= Eduardo Vega Luna =

Peruvian lawyer, jurist and politician

Eduardo Ernesto Vega Luna (Lima, February 16, 1966) is a Peruvian lawyer, jurist and politician. He was minister of justice during the government of Francisco Sagasti, from November 18, 2020, to July 28, 2021. He was also ombudsman in the period 2011–2016.

== Biography ==
He is a lawyer who graduated from the National University of San Marcos and has a master's degree in peace and development at the UNESCO Chair of Philosophy for Peace, from the Jaume I University of Spain and also a master's degree in criminal law from the UNMSM.

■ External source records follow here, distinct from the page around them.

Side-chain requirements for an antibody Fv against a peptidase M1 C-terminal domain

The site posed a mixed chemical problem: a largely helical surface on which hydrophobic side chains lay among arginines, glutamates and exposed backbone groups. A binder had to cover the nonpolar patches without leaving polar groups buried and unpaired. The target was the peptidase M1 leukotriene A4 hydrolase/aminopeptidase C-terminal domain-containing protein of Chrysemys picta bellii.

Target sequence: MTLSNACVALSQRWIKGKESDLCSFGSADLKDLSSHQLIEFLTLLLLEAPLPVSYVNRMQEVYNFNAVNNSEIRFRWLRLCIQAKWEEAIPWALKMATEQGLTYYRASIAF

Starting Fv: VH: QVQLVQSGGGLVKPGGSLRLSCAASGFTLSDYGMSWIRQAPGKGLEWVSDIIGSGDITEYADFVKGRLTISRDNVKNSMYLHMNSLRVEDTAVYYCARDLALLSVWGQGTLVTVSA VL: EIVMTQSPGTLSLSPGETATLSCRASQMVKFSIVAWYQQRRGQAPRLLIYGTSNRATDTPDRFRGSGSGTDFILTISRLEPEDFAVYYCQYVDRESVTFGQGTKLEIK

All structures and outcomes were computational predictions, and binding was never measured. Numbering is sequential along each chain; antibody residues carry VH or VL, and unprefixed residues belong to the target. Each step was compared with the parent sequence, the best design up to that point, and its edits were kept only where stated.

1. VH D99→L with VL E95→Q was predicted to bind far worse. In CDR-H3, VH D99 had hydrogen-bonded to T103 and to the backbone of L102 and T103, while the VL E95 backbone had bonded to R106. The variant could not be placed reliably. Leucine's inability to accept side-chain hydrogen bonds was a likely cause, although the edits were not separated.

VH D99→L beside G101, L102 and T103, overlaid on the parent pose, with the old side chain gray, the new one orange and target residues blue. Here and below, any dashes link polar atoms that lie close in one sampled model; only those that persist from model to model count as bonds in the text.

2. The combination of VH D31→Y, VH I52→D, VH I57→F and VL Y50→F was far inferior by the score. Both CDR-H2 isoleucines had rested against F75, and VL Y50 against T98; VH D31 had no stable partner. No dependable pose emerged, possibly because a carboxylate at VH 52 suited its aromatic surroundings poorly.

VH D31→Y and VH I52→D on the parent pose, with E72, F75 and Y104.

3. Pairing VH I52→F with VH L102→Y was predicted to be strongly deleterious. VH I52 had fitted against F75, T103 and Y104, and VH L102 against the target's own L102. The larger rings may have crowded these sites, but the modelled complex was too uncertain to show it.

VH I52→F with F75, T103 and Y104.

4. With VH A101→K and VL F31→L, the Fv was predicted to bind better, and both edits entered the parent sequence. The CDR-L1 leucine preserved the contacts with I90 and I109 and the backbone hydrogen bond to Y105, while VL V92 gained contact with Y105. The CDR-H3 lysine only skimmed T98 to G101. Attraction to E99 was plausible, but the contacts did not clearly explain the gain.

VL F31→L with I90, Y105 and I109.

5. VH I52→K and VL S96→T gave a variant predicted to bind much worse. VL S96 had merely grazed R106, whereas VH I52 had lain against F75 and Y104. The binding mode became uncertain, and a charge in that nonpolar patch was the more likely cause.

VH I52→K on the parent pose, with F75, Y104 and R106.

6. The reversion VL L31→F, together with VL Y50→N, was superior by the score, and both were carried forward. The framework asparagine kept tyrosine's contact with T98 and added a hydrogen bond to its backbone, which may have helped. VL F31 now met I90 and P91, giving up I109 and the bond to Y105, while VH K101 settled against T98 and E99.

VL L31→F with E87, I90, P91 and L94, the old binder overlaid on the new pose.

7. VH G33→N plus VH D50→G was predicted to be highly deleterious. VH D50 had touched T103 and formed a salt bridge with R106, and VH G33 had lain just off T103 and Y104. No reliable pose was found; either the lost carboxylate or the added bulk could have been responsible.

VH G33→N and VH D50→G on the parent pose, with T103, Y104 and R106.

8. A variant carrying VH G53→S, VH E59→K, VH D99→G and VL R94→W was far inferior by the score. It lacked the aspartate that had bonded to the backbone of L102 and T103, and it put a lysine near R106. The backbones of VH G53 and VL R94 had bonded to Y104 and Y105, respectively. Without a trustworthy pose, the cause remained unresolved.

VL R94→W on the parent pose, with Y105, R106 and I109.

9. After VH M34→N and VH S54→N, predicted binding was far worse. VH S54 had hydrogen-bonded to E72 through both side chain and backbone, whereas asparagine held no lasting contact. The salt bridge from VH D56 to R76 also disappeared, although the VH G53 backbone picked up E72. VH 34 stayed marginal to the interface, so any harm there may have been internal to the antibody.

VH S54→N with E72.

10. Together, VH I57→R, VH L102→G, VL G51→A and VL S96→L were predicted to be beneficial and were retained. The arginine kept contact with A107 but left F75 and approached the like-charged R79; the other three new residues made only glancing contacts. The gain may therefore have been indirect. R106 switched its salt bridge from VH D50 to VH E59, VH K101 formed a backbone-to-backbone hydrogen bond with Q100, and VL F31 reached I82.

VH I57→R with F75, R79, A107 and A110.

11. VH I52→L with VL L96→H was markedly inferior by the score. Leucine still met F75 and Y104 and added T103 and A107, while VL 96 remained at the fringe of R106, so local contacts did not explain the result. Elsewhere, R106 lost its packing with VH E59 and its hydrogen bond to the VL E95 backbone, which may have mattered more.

In December 1996, he joined the Ombudsman's Office, during the administration of Jorge Santistevan de Noriega, as coordinator of the Technical Secretariat of the Ad Hoc Commission of Pardons for persons unjustly accused of terrorism. Later, he was commissioner of the office of the deputy for human rights and persons with disabilities. In 2006, he assumed the position of deputy ombudsman for human rights and persons with disabilities.

Ombudsman

On April 1, 2011, Eduardo Vega Luna assumed the position of head of the ombudsman's office, replacing Beatriz Merino.

During his administration, Vega was characterized by his position in favor of the LGTB Community, calling for the implementation of fundamental rights measures in favor of the group. He also collaborated with the bill that urged the search for missing persons during the period of violence 1980–2000.

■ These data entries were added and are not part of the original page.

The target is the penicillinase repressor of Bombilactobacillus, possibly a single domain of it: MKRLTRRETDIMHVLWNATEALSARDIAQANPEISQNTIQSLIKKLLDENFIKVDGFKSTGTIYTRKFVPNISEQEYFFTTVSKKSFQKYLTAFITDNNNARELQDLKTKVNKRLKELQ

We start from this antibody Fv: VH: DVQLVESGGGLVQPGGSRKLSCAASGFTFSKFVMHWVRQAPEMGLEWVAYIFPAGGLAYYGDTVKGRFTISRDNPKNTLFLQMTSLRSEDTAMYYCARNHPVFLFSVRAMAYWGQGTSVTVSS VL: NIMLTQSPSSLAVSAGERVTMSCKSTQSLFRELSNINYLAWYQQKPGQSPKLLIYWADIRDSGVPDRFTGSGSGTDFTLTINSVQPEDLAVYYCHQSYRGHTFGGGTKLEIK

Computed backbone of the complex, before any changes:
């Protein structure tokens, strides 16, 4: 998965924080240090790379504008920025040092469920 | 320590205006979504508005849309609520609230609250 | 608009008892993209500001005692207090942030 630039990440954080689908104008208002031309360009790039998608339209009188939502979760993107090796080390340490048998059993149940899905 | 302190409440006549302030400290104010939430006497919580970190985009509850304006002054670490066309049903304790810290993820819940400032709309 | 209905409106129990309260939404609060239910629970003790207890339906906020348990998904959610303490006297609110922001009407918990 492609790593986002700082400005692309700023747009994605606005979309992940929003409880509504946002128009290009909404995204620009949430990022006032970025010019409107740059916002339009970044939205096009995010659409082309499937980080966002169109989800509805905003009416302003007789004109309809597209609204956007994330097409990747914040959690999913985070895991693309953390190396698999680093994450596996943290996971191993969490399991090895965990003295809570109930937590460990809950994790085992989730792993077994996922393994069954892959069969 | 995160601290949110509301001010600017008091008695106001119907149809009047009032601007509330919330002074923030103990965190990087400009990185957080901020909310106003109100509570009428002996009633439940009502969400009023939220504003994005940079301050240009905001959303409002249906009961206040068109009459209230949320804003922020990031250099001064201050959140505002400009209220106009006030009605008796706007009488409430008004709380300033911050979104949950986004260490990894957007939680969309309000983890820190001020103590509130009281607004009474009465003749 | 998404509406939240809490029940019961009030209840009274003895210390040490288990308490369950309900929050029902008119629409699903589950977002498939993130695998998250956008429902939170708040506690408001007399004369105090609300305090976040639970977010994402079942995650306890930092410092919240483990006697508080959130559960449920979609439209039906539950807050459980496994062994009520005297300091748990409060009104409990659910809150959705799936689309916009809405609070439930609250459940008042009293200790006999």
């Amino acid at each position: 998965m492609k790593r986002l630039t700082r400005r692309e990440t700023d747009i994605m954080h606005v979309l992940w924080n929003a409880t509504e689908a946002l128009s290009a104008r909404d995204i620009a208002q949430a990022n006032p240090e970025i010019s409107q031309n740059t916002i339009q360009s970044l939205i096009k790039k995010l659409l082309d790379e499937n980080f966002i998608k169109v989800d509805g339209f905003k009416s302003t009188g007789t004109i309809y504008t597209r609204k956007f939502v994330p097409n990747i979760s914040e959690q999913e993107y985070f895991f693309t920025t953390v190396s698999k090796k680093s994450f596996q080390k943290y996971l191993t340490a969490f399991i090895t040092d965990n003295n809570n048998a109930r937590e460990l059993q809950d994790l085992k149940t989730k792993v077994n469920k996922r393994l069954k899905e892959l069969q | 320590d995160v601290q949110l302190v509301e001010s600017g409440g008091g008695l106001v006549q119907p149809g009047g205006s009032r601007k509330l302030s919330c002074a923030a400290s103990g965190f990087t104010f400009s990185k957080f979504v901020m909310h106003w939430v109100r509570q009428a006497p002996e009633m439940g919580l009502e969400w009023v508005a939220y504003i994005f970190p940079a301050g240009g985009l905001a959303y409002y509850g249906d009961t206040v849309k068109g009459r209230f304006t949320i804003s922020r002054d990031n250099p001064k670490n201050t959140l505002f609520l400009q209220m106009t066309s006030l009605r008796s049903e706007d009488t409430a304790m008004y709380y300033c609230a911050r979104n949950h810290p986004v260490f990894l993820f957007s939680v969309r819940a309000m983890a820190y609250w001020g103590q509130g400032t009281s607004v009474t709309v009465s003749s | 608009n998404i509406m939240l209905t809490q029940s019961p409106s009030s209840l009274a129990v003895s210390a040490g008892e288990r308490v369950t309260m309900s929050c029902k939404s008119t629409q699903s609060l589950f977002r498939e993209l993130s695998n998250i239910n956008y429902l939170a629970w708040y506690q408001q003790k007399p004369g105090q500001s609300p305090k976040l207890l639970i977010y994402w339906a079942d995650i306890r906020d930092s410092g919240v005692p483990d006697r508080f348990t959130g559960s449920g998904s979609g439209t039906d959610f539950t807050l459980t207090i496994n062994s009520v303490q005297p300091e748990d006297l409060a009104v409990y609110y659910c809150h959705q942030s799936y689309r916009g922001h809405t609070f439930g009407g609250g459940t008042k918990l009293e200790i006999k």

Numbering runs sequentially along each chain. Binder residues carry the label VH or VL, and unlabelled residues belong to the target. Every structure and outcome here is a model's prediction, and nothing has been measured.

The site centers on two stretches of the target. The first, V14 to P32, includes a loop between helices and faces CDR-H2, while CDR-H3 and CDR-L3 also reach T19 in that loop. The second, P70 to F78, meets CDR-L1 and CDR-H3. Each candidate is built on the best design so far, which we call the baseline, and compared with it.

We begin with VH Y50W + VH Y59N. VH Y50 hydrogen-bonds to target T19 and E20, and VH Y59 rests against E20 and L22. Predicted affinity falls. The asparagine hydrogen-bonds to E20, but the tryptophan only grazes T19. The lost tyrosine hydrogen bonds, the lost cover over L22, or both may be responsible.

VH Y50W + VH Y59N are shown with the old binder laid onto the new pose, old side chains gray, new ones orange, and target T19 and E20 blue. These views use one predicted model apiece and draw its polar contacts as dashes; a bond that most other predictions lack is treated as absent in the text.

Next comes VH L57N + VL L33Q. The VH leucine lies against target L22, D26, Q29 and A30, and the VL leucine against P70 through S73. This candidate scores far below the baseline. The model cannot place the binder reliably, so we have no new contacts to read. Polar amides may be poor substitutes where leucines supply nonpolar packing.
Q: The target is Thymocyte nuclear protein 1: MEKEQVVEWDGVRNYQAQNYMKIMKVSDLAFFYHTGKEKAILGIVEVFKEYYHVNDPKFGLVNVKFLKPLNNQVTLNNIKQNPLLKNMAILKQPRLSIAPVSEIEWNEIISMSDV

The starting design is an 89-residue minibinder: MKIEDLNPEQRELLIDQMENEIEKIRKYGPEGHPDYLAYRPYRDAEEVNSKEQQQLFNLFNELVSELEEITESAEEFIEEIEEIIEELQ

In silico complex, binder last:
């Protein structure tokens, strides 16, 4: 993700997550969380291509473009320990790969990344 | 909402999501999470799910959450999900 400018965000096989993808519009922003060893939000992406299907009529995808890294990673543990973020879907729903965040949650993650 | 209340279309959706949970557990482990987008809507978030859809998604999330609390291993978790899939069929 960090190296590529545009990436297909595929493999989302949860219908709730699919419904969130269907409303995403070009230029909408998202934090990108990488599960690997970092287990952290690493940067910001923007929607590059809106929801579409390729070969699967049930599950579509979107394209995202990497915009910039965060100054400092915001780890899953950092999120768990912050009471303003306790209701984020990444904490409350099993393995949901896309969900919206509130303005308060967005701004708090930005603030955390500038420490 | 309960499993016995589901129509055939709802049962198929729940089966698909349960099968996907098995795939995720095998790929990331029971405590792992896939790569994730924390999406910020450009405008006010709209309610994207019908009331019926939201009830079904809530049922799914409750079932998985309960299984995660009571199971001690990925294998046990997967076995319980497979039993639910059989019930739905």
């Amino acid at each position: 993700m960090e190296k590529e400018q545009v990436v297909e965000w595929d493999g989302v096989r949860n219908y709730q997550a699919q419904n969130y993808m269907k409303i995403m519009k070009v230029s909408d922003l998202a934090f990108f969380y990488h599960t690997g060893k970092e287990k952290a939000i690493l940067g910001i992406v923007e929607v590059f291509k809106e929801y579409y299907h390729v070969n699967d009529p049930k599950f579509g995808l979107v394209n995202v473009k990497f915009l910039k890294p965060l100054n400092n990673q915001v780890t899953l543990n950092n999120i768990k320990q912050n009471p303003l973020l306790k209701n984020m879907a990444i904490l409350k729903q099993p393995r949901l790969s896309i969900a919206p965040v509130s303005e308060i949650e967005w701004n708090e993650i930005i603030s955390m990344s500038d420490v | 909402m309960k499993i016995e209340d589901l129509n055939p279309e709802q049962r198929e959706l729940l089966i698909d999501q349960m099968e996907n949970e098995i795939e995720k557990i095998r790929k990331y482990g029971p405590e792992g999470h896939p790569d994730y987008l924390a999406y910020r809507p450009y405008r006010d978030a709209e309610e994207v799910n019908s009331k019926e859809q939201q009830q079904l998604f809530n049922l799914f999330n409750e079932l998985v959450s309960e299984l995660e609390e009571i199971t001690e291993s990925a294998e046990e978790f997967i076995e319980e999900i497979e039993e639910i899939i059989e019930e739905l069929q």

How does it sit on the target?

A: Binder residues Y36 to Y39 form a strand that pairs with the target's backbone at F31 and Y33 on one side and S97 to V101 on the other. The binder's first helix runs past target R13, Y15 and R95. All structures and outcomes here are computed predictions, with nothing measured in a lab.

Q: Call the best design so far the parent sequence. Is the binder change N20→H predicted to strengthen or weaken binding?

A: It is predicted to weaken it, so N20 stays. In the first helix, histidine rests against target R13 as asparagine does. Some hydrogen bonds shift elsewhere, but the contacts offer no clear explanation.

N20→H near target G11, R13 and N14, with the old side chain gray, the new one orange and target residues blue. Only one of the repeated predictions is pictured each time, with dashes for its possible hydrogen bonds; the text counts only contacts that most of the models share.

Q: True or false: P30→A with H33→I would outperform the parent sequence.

Vega remained in office until August 29, 2016, when he was replaced in office by attorney Walter Gutiérrez.

Minister of Justice

On November 18, 2020, Eduardo Vega was appointed and sworn in by interim president Francisco Sagasti as Minister of Justice and Human Rights.

Universidad Antonio Ruiz de Montoya

Eduardo Vega is the Dean of Social Sciences and head of the Law Program at UARM.